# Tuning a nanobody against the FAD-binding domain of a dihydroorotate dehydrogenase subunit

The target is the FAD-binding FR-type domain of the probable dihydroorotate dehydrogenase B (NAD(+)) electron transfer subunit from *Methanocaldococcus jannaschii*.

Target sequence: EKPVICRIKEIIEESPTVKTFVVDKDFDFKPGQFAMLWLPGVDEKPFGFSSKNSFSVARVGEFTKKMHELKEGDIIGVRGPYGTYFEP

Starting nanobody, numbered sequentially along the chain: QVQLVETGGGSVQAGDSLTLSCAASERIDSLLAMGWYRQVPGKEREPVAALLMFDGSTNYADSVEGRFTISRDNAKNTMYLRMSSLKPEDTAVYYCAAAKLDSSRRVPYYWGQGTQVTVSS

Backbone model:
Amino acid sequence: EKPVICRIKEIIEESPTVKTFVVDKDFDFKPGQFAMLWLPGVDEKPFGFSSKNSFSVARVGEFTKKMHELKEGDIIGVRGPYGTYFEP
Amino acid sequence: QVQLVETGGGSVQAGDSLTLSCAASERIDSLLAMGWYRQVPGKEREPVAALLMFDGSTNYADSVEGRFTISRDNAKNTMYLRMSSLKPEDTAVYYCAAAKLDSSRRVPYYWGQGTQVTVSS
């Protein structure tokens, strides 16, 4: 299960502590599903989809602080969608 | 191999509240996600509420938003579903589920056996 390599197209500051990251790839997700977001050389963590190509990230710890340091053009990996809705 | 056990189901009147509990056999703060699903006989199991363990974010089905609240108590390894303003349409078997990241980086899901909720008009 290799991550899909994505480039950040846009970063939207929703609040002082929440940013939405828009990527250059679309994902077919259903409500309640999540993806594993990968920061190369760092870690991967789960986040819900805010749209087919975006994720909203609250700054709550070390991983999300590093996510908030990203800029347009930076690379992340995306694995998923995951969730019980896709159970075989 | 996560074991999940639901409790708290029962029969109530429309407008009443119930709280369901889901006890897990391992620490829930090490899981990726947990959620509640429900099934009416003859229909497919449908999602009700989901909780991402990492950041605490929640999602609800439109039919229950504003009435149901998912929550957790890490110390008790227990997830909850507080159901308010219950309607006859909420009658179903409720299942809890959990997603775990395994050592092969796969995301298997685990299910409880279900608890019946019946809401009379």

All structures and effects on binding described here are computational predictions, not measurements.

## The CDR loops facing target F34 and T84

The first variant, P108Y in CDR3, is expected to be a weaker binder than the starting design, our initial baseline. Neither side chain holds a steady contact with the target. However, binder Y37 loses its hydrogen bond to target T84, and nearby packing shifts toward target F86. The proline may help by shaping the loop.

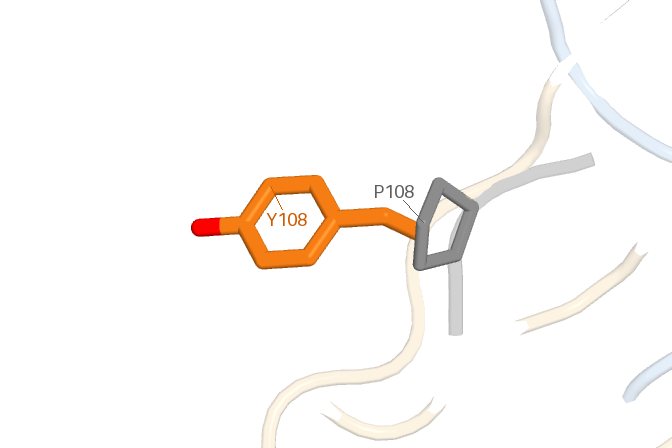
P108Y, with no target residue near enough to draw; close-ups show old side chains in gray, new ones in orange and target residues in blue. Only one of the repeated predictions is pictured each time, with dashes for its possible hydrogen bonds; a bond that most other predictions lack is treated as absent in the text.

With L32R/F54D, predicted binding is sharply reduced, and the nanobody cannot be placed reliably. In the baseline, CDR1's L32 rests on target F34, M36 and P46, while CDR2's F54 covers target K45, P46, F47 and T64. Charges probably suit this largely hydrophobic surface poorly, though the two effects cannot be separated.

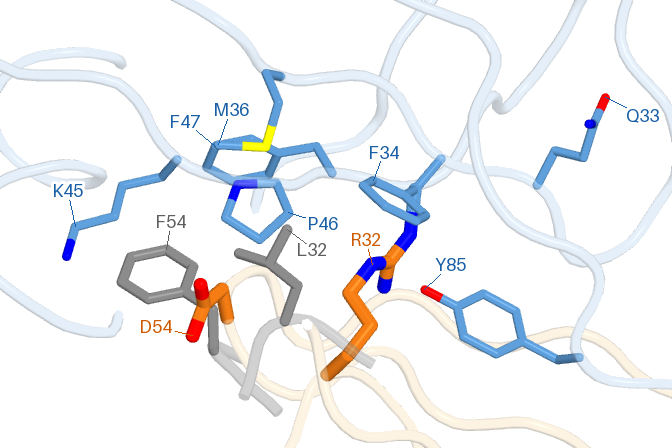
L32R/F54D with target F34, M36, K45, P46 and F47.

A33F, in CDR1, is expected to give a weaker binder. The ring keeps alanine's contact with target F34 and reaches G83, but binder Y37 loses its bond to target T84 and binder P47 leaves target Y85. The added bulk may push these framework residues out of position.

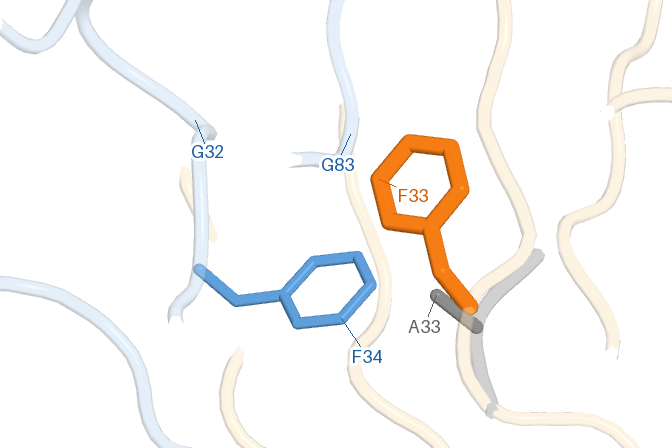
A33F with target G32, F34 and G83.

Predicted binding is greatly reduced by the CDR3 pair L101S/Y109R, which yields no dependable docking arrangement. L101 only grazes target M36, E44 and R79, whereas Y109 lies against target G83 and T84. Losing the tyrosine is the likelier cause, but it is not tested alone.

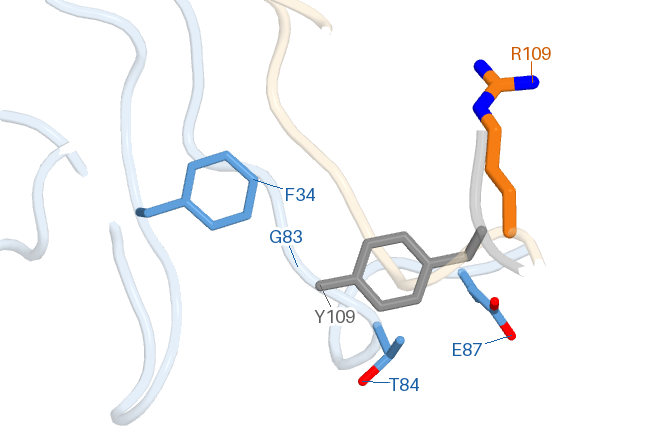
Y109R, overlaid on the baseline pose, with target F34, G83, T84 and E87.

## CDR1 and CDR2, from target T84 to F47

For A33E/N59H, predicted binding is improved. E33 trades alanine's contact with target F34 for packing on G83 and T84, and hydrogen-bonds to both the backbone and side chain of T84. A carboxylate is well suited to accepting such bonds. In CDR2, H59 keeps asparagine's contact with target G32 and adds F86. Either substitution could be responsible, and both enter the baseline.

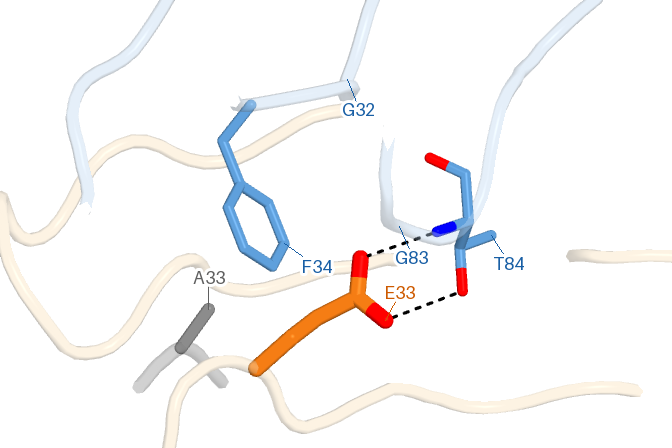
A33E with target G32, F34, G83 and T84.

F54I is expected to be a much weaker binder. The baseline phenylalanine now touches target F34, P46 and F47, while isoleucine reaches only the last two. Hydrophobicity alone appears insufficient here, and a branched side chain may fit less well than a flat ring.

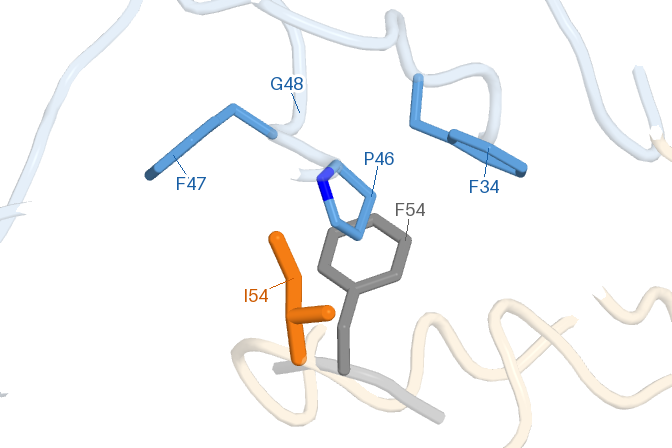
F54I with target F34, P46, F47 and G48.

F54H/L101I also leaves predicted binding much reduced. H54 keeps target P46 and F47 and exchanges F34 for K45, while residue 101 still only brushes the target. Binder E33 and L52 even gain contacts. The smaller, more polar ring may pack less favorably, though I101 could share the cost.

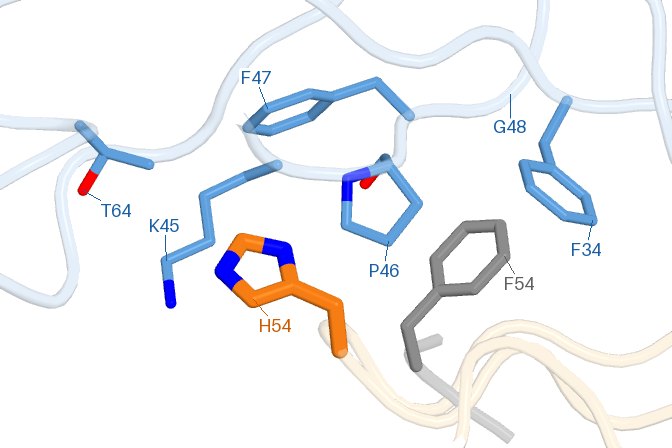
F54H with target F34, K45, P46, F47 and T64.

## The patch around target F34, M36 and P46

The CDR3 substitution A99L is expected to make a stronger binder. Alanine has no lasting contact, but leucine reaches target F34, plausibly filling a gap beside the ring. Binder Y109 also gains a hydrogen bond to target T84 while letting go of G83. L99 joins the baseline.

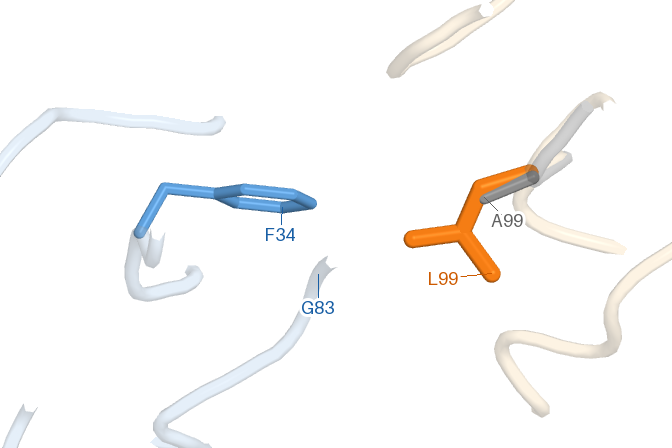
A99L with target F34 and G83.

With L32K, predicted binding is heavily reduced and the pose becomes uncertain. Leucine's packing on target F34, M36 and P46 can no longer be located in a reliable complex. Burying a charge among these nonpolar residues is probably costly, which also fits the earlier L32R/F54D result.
-=-=-=-=-
# [How to complete this task]
Which lines of the data contain the string "acid"? Copy each one.

# [Your solution]
Amino acid sequence: EKPVICRIKEIIEESPTVKTFVVDKDFDFKPGQFAMLWLPGVDEKPFGFSSKNSFSVARVGEFTKKMHELKEGDIIGVRGPYGTYFEP
Amino acid sequence: QVQLVETGGGSVQAGDSLTLSCAASERIDSLLAMGWYRQVPGKEREPVAALLMFDGSTNYADSVEGRFTISRDNAKNTMYLRMSSLKPEDTAVYYCAAAKLDSSRRVPYYWGQGTQVTVSS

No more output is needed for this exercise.